Data for processing »
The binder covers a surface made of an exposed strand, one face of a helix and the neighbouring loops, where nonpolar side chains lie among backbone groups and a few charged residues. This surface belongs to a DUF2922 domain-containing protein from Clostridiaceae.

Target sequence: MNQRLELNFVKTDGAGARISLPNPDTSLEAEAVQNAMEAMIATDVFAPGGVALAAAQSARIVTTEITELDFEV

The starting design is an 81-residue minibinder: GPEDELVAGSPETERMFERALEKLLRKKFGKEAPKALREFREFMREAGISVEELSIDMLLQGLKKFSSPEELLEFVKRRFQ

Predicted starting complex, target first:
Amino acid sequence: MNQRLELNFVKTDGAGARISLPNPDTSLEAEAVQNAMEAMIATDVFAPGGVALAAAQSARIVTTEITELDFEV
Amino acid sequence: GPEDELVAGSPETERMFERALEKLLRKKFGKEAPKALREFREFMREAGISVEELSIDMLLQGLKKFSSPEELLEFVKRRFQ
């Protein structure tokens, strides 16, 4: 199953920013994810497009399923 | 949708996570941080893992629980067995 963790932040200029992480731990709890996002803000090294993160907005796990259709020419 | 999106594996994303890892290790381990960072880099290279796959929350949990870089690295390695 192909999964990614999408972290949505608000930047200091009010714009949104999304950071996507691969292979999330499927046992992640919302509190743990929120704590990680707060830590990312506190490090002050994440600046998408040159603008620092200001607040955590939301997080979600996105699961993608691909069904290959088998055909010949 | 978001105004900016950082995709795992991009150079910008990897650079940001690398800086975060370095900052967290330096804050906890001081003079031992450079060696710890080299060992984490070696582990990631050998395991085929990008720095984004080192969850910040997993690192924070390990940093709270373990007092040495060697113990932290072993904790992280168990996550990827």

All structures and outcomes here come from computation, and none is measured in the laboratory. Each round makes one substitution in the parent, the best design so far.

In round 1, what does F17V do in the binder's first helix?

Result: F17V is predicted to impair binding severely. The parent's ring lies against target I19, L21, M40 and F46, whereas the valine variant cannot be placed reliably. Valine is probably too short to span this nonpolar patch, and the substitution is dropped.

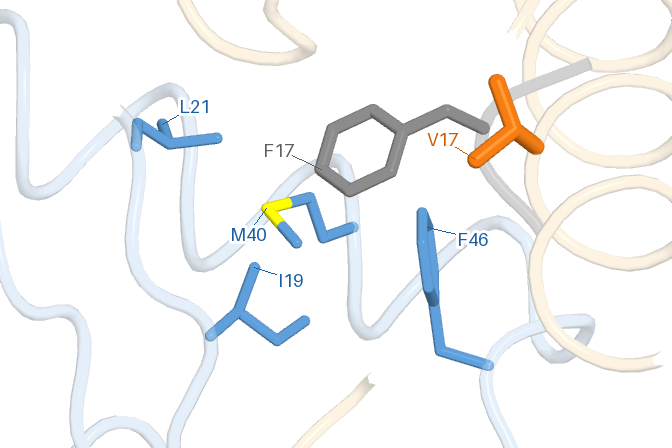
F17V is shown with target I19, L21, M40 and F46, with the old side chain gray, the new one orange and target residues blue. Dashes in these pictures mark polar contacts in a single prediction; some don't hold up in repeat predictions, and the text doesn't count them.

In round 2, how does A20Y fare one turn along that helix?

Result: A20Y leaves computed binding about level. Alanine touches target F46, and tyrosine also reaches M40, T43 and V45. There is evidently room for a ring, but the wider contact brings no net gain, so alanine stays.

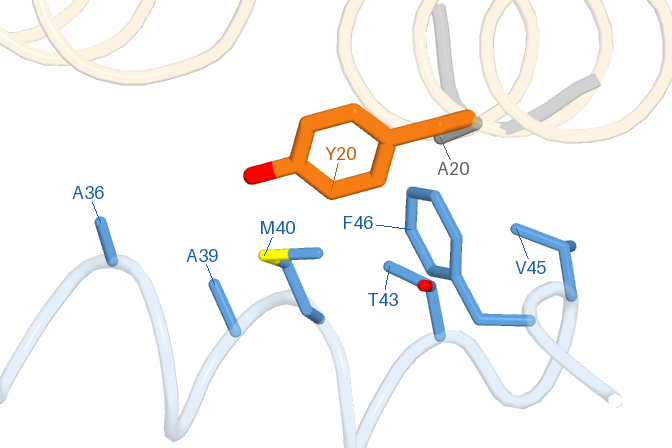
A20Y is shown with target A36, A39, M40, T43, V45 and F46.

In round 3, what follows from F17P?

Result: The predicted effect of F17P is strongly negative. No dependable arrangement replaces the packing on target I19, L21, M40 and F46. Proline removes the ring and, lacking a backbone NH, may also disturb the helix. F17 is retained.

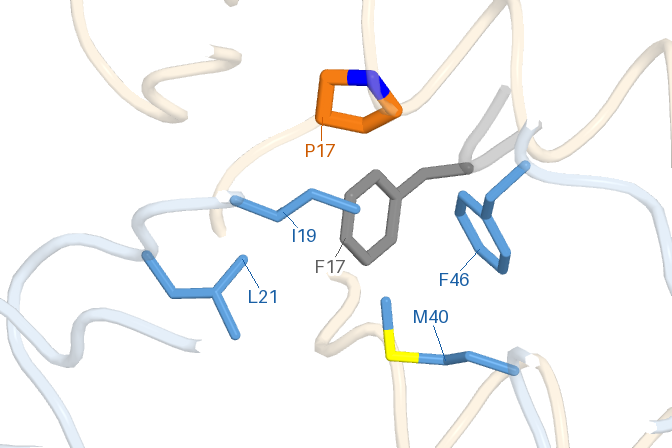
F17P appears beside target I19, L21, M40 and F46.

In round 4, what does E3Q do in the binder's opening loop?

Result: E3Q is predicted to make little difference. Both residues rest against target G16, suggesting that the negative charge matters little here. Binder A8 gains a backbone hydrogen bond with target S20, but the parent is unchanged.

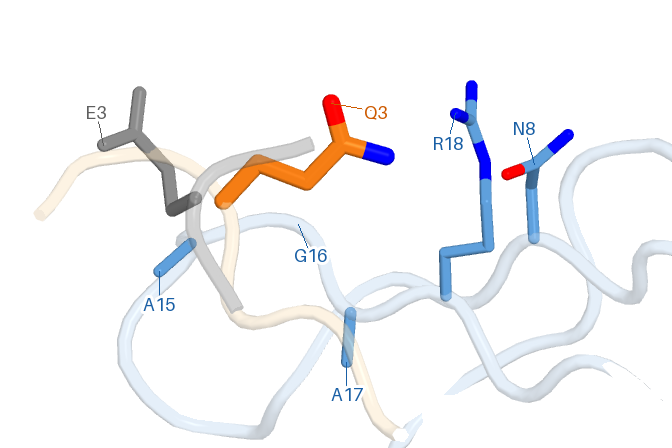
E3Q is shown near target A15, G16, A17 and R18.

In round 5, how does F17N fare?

Task »
Read the listing. Copy each line that has the word "backbone" in it.

Finished exercise »
The binder covers a surface made of an exposed strand, one face of a helix and the neighbouring loops, where nonpolar side chains lie among backbone groups and a few charged residues. This surface belongs to a DUF2922 domain-containing protein from Clostridiaceae.
Result: The predicted effect of F17P is strongly negative. No dependable arrangement replaces the packing on target I19, L21, M40 and F46. Proline removes the ring and, lacking a backbone NH, may also disturb the helix. F17 is retained.
Result: E3Q is predicted to make little difference. Both residues rest against target G16, suggesting that the negative charge matters little here. Binder A8 gains a backbone hydrogen bond with target S20, but the parent is unchanged.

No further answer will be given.